- Born: 17 March 1880 Onehunga, Auckland, New Zealand
- Died: 19 July 1964 (aged 84) Gisborne, New Zealand
- Allegiance: New Zealand
- Service number: WWI 22/47
- Unit: New Zealand Army Nursing Service
- Conflicts: First World War
- Awards: MBE

= Ethel Pritchard =

New Zealand military and civilian nurse

Ethel Pritchard (née Watkins; 17 March 1880 - 19 July 1964), also known as Ethel Watkins Taylor, was a New Zealand military and civilian nurse.

== Biography ==
Pritchard was born on 17 March 1880 to mother Madeline Ratahi Cochrane and father Bazett Watkins in Onehunga, Auckland, New Zealand.

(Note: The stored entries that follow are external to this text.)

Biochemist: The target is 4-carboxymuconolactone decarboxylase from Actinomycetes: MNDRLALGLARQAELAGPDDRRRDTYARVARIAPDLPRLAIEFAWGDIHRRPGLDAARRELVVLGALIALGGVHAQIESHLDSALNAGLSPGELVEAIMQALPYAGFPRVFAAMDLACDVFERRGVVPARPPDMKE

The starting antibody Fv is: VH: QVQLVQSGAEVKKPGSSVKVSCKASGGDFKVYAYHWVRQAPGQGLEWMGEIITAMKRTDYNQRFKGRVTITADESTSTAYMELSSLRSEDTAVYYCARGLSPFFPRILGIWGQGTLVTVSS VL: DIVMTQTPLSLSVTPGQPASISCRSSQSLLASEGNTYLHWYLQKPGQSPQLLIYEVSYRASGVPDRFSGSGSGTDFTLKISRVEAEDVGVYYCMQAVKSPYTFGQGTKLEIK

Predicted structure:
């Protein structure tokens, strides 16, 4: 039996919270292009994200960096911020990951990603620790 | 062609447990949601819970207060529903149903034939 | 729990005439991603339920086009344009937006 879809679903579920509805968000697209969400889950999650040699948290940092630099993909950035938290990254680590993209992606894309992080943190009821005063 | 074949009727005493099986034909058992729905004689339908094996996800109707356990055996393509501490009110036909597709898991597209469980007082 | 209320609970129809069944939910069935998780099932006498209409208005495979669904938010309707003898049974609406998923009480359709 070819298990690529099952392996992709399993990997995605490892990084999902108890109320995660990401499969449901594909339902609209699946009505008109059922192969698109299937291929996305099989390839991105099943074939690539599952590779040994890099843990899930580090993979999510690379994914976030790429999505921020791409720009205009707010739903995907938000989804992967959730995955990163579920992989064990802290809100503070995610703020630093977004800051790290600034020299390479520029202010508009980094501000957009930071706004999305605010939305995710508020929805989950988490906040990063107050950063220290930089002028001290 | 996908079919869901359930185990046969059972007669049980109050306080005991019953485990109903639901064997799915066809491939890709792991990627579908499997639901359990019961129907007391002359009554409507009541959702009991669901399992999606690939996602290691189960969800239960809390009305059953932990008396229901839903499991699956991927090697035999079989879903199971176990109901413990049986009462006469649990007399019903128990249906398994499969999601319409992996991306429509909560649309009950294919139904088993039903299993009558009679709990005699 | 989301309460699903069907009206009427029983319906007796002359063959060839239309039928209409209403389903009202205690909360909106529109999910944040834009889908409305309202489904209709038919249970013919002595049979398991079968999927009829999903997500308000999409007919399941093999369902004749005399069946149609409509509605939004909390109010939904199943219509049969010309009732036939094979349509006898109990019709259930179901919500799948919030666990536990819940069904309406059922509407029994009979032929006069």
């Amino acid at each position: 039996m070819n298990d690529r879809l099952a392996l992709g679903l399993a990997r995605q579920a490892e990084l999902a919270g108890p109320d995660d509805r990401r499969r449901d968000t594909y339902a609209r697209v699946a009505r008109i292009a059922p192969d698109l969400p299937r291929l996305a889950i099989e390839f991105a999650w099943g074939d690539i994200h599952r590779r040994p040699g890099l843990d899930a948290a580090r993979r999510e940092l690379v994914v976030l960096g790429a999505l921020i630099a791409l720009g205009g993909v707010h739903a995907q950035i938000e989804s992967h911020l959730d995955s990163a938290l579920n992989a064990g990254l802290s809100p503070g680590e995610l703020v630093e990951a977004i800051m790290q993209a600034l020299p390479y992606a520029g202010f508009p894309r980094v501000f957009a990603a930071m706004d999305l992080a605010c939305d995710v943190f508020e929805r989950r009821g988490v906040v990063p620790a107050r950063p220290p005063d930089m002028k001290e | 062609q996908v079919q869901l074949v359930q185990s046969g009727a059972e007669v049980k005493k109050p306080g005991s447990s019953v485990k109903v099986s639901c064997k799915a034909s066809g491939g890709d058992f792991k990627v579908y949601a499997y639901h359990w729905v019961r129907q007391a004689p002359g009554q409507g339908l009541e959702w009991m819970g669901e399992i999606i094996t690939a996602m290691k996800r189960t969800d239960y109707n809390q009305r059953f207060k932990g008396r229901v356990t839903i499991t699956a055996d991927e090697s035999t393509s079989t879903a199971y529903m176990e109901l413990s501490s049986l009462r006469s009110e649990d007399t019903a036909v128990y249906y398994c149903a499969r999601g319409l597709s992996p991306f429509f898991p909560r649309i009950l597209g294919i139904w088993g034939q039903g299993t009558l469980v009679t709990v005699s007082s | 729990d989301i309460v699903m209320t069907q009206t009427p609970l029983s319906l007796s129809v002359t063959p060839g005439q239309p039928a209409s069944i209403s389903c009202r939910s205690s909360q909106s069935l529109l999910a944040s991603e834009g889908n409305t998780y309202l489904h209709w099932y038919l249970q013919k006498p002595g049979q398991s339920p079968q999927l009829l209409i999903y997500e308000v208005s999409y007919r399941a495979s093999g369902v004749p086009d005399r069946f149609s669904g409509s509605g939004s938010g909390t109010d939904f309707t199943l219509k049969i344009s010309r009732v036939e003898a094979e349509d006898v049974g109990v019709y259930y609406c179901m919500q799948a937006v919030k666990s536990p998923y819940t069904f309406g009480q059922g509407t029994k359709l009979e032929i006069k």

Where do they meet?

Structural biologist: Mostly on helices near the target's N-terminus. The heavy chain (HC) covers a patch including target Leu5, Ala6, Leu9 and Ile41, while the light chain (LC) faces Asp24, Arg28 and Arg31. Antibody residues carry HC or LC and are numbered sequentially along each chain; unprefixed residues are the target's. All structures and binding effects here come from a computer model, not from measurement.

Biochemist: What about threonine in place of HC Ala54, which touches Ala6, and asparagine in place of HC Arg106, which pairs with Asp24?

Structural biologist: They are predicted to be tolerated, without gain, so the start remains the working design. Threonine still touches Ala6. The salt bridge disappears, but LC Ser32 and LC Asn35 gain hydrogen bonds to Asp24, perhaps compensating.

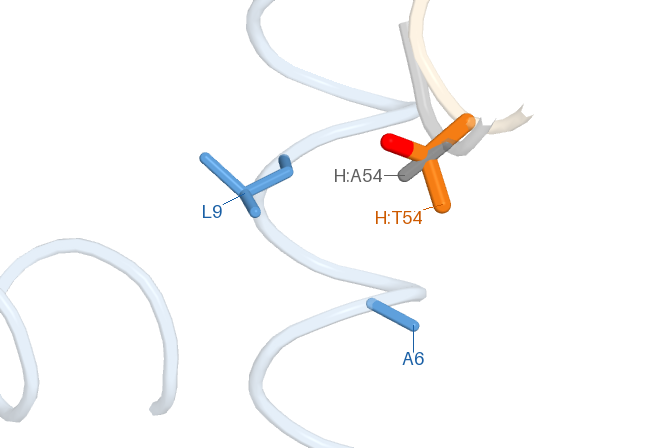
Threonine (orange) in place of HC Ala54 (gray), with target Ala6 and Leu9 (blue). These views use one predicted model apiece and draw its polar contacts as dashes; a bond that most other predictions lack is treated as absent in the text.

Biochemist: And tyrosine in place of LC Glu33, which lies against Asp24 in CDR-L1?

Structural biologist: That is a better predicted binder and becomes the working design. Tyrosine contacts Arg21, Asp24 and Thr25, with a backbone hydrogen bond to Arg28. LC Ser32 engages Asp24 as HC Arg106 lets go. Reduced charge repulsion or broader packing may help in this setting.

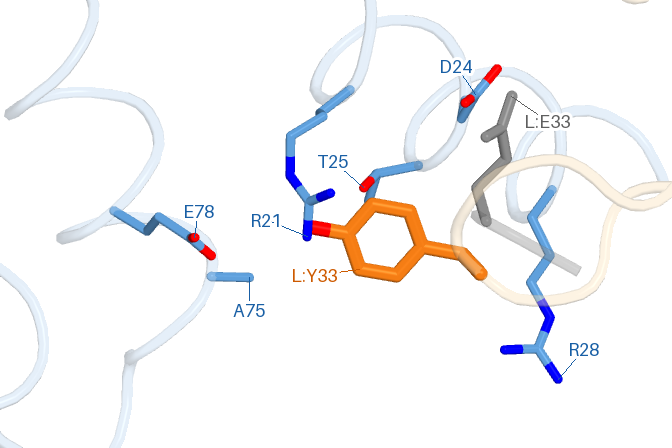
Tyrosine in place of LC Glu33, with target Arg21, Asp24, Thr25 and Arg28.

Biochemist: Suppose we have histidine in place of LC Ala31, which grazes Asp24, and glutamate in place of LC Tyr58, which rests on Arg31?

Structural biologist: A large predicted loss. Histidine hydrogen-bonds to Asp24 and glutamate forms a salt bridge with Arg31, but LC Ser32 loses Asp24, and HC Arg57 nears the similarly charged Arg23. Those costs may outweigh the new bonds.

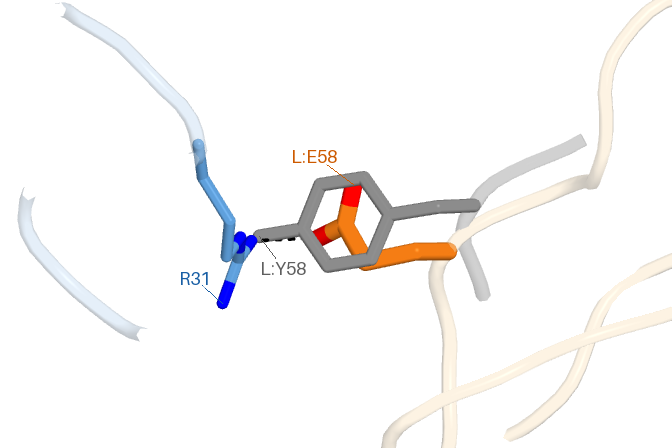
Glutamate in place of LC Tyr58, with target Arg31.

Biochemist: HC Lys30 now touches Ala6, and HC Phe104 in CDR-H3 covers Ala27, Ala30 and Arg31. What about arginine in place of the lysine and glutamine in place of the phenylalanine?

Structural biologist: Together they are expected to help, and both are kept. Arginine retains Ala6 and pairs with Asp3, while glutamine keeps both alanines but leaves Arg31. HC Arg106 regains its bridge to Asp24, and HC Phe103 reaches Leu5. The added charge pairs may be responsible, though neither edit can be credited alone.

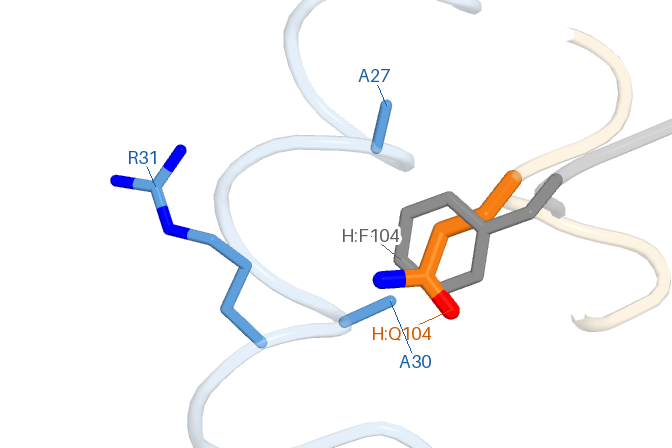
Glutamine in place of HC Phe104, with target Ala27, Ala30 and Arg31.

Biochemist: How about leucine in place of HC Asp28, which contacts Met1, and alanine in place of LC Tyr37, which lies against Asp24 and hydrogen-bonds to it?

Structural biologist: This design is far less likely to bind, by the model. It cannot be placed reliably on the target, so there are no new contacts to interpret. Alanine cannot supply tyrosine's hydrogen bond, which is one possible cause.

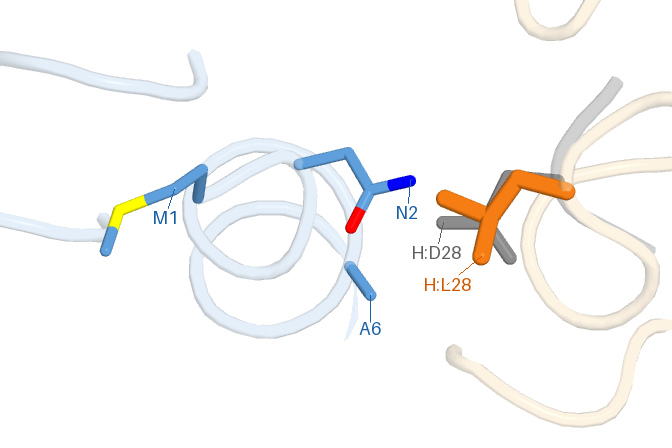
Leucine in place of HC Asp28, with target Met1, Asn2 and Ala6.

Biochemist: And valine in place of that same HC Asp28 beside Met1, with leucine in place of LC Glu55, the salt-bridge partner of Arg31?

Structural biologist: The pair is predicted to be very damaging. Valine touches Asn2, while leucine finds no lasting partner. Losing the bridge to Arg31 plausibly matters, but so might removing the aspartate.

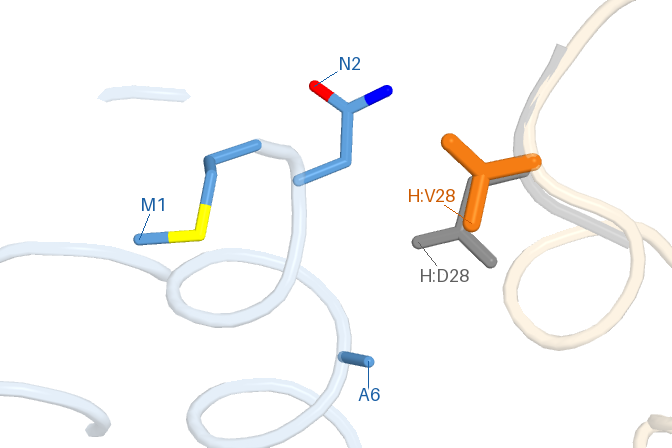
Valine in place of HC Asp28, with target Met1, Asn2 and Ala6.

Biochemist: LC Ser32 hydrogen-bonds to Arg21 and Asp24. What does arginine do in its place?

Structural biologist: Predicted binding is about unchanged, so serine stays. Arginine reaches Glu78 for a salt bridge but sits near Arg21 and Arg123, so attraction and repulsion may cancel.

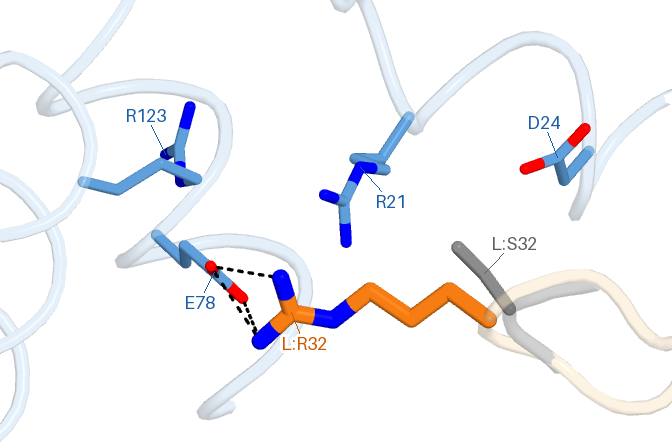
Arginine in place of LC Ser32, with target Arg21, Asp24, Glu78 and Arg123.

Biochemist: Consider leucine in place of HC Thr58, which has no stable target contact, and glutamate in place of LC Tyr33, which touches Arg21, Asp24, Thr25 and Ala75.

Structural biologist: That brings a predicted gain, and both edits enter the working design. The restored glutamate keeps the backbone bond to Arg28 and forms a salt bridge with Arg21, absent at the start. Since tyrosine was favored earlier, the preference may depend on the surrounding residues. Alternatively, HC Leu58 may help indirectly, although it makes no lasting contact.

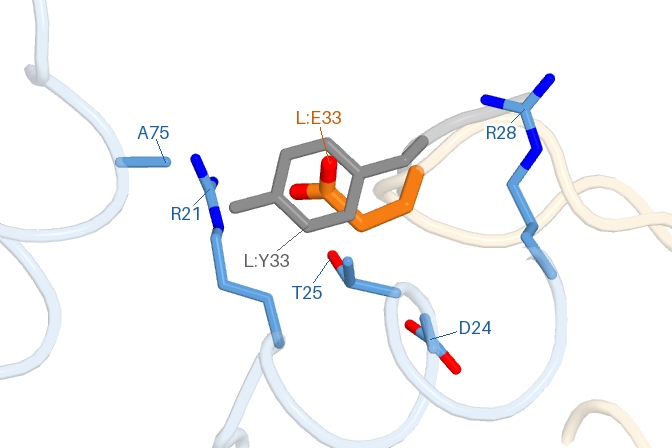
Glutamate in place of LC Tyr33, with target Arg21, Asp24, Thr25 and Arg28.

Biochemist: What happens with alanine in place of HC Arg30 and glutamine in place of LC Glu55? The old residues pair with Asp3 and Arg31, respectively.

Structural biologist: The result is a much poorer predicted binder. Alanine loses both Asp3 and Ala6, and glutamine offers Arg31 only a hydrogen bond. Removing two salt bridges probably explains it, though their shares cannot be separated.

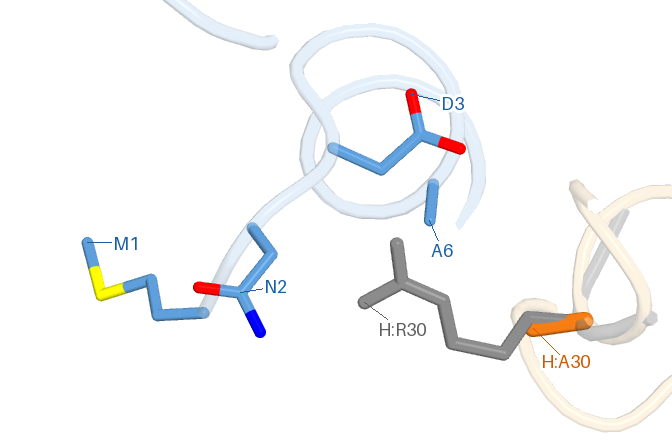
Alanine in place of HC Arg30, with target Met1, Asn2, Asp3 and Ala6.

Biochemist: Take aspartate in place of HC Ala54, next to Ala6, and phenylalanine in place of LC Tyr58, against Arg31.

She was Māori and identified with the Ngāpuhi iwi. Her great-grandfather was Frederick Edward Maning and great-grandmother was Moengaroa.

She was one of the few nurses of Māori descent that served in World War I and left New Zealand in 1915 with the first draft of 50 nurses. Ethel was stationed at the No. 15 General Hospital in Alexandria, Egypt. She served during World War I for a total of 4 years and 78 days.

On 5 July 1921, she married Albert Pritchard Puha at St. Augustine Church in Napier.

During her career, Pritchard was a native health nurse for the Te Karaka district, president of the Matawai-Mōtū branch of the RSA, foundation member of the Country Women's Institute of New Zealand, member of the Victoria League, the National Council of Women of New Zealand, the Women's Division Federated Farmers of New Zealand and the St John Ambulance Brigade.

In the 1949 King's Birthday Honours, Pritchard was appointed a Member of the Order of the British Empire for long services as a district nurse and an honorary child welfare officer.

She died on 19 July 1964 in Gisborne.